Sometimes its obsession. I’m starting to not only learn, but accept,
that this isn’t my definition of health.
So recently, I’ve declared, “I don’t want to go back
to crossfit. Not now, or soon, or maybe even ever.” And for me,
this is a huge step. Like I said before, its not because I don’t
think crossfit is great – for some people. I just think its not
great for me and there are other ways of becoming healthy and maintaining
that health. So I’ve committed to figuring out different things
that challenge me physically, that maybe aren’t “easy”
right away, but that are what I need not only to lose weight but to help
me grow in the areas where I need it most. I need to learn commitment
without obsession. I need to learn to be calm. I need to learn BALANCE
and how to let go of my all or nothing mentality. I need to learn to slow
down instead of just going BALLs to the WALL until I collapse. I’ve
really started to accept (and trust) that strength and health and fitness
can come from less painful/dangerous/stressful places and still be AMAZING
for your body. Three months in physical therapy taught me that. My muscles
in my stomach were ruined. Separated. Weak. Now? Well, suffice it to say
I got discharged from physical therapy and I feel STRONG for the first
time in over 3 years. I feel more toned and fit than I have in a long time.
When I was doing crossfit, even when I started at the weight I am now,
I could throw this body around. I could DO the work. And I maybe would
have gone right back to it after having my daughter, but my injuries FORCED
me to slow down and I resisted that and hated it so much. But now, I am
thankful. So thankful. It has brought me to places and realizations that
I never would have reached on my own, without these injuries. And because
of those revelations I am actively working towards a HEALTHY relationship
with food (not just 100% diet compliance to whatever works). I am actively
working towards a HEALTHY relationship with exercise (not just balls to
the wall, no pain no gain, stress stress stress.) and its leading me to
great places.
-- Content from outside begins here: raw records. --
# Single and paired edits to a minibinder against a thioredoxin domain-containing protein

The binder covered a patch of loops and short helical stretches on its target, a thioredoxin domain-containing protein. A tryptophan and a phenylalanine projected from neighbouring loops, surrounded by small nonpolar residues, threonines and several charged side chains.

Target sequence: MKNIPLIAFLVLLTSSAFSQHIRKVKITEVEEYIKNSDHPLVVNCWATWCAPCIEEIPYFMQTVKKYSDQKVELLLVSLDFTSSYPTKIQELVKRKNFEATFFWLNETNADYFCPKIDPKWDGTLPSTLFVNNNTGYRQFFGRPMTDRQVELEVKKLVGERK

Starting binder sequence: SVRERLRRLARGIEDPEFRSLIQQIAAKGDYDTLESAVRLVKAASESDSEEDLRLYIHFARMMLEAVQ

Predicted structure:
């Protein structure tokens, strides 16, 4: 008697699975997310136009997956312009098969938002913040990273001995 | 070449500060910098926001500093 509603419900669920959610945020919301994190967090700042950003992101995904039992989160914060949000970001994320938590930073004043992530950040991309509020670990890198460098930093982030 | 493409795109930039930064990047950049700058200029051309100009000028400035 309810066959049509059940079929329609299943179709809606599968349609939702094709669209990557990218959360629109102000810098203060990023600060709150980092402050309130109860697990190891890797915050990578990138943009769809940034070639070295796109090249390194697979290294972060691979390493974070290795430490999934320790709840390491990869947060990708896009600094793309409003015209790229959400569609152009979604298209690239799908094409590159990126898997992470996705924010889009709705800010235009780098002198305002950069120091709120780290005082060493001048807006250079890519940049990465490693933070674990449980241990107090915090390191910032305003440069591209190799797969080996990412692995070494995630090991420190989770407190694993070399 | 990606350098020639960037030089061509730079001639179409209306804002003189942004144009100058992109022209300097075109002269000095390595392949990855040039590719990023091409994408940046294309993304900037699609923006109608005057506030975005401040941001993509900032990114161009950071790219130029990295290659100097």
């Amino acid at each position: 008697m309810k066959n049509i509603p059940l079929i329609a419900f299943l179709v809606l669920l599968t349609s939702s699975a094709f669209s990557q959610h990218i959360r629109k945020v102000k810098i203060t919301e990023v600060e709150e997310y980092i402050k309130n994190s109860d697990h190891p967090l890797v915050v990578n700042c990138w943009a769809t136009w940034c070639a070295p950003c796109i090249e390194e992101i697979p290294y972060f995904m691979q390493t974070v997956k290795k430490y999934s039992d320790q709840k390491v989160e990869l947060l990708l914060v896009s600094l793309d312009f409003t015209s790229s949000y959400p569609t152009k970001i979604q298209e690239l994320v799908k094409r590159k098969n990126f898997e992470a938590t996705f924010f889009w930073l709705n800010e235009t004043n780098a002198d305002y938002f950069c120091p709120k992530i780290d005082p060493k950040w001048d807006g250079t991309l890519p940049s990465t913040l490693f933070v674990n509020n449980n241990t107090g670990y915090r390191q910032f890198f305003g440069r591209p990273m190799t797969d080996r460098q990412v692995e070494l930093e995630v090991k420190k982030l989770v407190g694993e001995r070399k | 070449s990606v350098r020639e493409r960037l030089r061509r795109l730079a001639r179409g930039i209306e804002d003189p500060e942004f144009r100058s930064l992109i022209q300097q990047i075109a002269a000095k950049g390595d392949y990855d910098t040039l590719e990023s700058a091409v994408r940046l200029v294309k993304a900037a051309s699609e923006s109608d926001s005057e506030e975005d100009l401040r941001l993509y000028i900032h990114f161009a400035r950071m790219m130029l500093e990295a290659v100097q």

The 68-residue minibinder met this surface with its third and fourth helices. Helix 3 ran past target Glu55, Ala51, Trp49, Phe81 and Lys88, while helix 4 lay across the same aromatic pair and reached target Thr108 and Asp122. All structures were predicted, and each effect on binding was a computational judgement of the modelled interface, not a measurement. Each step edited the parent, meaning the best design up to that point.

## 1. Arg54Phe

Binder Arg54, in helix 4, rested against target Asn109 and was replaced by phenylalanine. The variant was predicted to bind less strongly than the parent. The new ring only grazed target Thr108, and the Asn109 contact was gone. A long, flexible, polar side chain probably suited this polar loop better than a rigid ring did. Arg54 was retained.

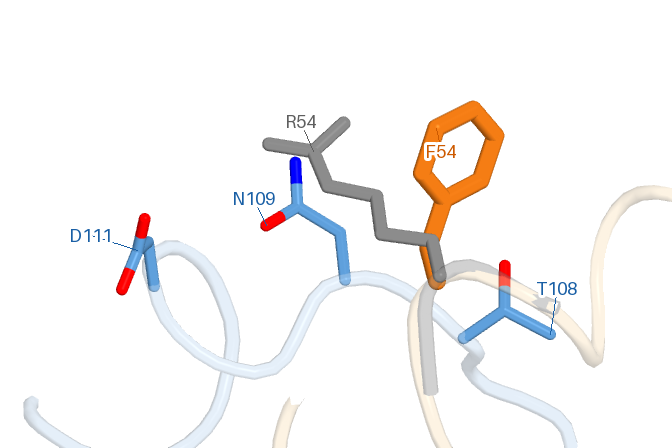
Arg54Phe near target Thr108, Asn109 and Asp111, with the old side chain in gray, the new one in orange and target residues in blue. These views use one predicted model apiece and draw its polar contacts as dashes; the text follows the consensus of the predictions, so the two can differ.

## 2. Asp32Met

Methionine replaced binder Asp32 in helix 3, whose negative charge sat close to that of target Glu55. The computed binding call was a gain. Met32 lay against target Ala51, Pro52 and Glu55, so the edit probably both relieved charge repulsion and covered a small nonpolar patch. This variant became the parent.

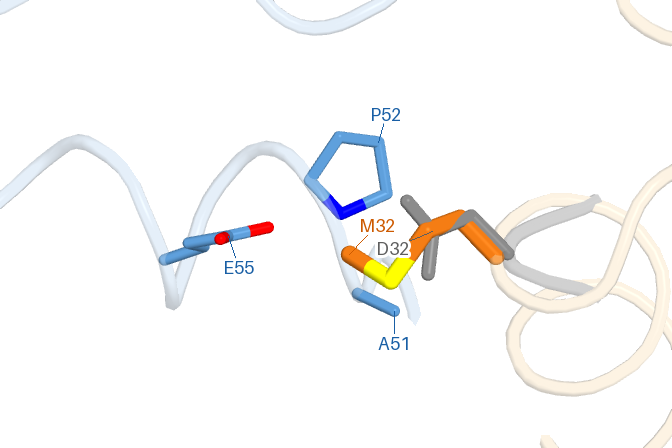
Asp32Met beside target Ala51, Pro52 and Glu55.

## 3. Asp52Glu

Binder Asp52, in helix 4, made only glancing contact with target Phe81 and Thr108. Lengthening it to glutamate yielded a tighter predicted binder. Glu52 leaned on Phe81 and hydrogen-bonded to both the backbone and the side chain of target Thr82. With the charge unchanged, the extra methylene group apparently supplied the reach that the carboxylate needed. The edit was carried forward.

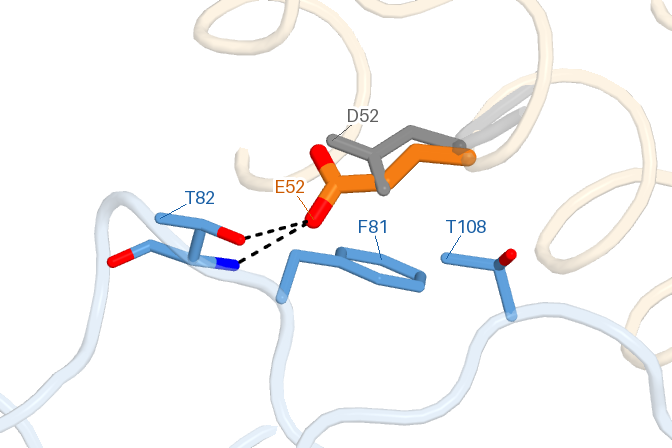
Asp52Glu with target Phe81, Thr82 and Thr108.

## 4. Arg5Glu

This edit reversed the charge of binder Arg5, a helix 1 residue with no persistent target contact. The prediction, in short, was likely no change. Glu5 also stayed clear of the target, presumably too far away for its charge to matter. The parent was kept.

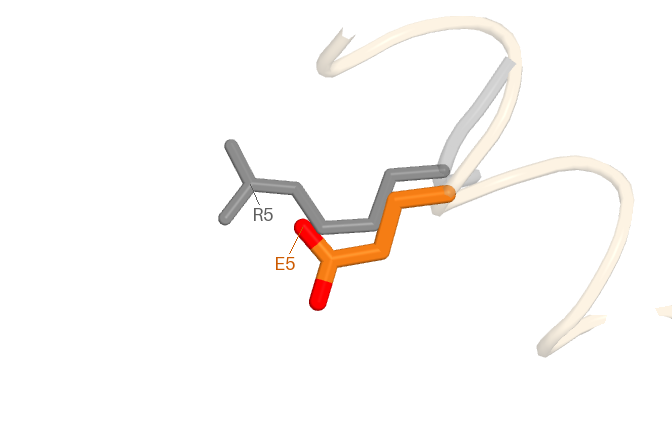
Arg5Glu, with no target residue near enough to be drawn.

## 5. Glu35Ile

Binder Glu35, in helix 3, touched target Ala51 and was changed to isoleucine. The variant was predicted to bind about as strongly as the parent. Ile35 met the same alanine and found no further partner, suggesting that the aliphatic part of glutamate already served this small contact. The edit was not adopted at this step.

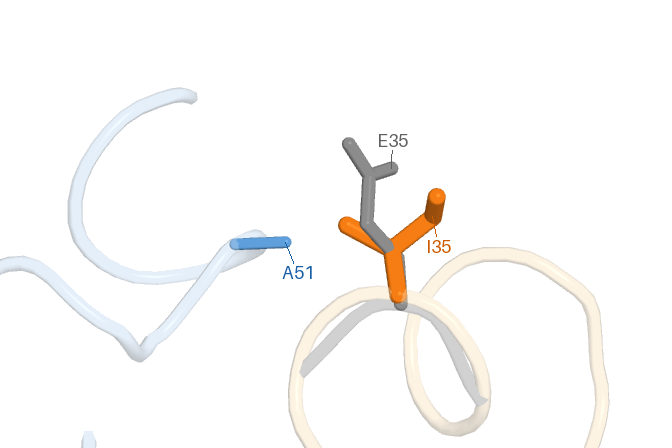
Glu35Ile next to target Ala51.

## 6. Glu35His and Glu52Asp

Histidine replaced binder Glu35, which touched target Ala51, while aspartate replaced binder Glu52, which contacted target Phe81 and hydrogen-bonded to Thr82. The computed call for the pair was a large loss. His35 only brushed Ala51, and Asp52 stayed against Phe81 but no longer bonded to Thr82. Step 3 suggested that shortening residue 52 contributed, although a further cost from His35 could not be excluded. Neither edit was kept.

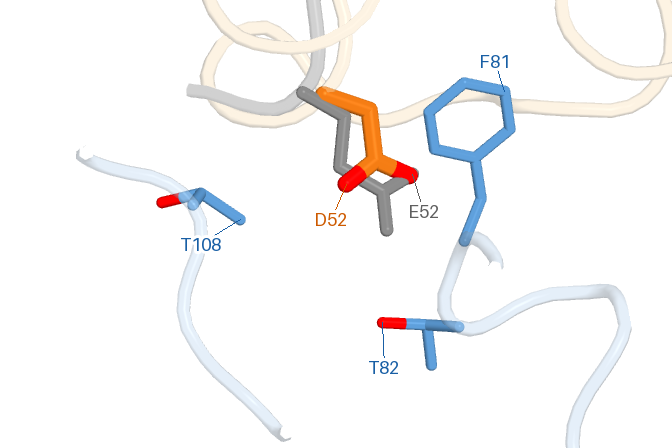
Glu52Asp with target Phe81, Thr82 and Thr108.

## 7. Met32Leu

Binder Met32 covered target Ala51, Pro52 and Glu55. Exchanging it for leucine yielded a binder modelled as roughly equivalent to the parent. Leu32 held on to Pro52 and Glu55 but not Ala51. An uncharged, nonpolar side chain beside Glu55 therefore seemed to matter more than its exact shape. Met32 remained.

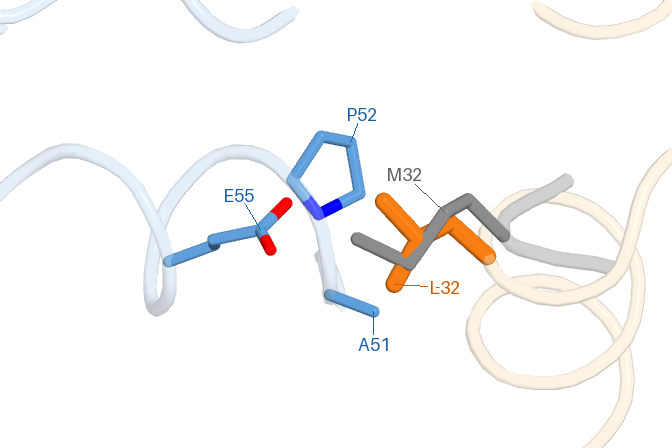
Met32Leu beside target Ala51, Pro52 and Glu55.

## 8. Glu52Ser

Next month I’m starting PiYo (pilates meets yoga)
because its GENTLE and HARD but healthier (for me). I’m working
on changing my attitude every day about how I look at fitness and exercise.
I don’t want to just go to the gym, work crazy hard, collapse, and
be done for the day. I want to center. I want to improve balance and strength
so that throughout my whole day I notice my new level of fitness. I want
to do PiYo, yes, but also I want to hike, walk, swim, bike, stretch, climb,
all of it. Those are the things that I CRAVE to do, and somehow it never
occurred to me on my “health journey” to make those things
part of my ROUTINE. Incorporating those things will make me both FIT and FUFILLED.
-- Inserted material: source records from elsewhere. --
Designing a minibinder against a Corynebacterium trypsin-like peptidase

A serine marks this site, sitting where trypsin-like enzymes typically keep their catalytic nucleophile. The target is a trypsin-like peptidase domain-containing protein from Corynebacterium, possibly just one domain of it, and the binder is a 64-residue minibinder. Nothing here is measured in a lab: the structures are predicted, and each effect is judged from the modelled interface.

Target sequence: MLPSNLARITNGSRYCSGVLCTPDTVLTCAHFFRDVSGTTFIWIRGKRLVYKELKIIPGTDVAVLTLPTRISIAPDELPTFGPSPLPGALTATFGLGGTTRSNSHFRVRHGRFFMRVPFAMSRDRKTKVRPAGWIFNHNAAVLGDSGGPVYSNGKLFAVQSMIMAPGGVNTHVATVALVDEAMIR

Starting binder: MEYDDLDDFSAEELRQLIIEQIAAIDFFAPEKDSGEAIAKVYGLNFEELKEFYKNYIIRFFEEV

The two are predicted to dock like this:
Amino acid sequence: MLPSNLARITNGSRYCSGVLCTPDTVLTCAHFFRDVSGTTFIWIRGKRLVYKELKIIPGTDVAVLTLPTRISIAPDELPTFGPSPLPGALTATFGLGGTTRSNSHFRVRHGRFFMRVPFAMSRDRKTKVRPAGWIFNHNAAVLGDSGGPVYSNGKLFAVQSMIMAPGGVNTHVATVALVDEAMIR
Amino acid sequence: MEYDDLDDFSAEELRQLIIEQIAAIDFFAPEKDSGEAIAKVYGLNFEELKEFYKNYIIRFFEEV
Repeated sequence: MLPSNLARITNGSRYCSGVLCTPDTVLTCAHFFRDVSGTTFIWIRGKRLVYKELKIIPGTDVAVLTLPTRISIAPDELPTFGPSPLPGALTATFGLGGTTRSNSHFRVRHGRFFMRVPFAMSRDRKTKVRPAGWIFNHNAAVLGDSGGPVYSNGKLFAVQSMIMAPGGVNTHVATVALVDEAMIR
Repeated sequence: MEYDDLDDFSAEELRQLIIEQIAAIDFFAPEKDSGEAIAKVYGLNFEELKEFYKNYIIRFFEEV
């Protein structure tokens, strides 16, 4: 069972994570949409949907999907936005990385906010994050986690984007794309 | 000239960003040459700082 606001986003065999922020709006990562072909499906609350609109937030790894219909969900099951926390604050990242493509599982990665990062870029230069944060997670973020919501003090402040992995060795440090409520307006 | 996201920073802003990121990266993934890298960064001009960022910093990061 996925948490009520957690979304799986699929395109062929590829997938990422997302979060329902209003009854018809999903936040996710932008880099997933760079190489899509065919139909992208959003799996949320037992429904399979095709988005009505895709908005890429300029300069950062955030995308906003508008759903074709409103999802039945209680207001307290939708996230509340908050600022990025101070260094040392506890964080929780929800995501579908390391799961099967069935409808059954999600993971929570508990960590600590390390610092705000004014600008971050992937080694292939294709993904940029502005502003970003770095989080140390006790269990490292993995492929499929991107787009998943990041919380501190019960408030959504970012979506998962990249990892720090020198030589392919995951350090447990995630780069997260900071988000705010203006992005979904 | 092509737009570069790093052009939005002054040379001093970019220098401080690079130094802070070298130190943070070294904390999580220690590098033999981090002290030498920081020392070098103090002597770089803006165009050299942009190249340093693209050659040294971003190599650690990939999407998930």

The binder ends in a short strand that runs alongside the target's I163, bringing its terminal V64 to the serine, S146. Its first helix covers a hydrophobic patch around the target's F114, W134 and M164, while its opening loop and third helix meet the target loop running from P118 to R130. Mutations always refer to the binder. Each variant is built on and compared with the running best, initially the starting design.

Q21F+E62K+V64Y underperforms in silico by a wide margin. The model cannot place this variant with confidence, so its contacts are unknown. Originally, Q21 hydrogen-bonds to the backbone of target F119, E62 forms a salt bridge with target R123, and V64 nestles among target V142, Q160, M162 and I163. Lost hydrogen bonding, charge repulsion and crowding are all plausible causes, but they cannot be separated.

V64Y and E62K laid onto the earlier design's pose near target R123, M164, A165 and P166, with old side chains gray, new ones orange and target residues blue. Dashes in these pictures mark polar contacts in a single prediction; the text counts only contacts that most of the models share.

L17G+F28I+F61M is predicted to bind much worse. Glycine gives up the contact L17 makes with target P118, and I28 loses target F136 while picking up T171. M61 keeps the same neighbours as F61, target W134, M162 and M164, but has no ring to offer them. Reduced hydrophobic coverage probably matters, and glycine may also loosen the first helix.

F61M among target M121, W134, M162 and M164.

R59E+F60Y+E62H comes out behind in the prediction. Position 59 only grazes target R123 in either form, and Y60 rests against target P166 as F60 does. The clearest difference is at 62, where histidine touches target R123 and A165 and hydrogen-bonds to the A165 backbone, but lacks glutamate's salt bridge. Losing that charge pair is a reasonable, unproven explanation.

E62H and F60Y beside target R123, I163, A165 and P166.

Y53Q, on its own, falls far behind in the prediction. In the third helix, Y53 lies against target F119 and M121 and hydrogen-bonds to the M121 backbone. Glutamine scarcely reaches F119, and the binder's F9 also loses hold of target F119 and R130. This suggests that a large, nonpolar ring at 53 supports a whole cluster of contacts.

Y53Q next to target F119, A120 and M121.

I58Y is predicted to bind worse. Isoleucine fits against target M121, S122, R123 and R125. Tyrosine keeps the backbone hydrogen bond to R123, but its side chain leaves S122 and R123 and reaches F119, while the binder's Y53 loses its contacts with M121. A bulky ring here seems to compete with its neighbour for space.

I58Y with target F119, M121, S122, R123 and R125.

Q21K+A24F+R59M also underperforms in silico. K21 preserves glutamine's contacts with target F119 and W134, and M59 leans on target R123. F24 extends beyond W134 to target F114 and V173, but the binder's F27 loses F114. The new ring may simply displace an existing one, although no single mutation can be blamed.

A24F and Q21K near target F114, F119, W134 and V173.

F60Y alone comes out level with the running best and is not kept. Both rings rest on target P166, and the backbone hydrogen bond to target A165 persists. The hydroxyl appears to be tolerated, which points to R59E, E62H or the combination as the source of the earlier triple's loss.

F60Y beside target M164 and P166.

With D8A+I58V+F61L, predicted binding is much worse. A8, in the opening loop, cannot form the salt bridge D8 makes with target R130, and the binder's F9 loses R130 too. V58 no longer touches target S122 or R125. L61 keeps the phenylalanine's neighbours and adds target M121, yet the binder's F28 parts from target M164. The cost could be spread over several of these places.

There are two MAJOR differences between this new leg of my journey to health
and my previous journey (pre-pregnancy and pre-bariatric program). One
is that this new journey is SLOWER. My last experience, at 3 months in,
I had lost about 45 pounds. I was on a roll. It was immediate, non stop
results. And while part of me wishes this could be instantaneous (I have
NO patience!) this SLOW process is what has allowed for the second major
difference and that is REAL growth. Mentally, emotionally, physically.
I’m growing as a person. I’m learning. I’m changing.
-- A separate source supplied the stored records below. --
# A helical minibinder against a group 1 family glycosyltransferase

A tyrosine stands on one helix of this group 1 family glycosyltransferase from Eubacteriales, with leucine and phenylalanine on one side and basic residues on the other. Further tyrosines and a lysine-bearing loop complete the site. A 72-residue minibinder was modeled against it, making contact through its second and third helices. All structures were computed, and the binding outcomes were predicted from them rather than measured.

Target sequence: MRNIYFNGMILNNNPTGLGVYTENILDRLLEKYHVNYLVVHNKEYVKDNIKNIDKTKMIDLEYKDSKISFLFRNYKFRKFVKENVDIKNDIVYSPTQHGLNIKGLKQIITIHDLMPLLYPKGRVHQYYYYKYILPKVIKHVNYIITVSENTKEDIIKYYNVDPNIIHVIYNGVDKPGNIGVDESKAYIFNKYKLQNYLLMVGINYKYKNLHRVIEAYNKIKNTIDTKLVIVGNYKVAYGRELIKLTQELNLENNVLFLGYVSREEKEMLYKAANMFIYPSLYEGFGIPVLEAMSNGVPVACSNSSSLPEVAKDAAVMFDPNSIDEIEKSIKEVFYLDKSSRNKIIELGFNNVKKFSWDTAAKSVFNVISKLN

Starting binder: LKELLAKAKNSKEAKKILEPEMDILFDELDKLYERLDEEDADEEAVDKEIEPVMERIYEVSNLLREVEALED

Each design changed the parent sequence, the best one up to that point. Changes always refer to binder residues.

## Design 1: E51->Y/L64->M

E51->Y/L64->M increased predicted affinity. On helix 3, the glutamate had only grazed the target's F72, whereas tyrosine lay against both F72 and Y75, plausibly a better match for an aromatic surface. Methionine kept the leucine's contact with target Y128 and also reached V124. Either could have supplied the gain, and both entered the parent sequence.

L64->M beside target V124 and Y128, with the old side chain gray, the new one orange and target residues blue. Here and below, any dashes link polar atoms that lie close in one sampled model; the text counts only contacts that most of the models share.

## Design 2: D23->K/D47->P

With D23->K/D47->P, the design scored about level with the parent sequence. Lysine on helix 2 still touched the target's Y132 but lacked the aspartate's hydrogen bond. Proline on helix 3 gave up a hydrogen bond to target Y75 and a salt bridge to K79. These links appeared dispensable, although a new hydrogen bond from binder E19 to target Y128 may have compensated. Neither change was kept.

And to me, the slower pace is really worth all that because the lessons
I firmly believe the lessons I’m learning (accepting, tripping over,
struggling with etc) are so very valuable and they are the pieces of the
puzzle that will make this a life-long change instead of a “quick
fix.” I am not just changing my body this time, but all of me, and
that makes every struggle I have had in getting here, and every tough
growing pain during pre-op so worth it.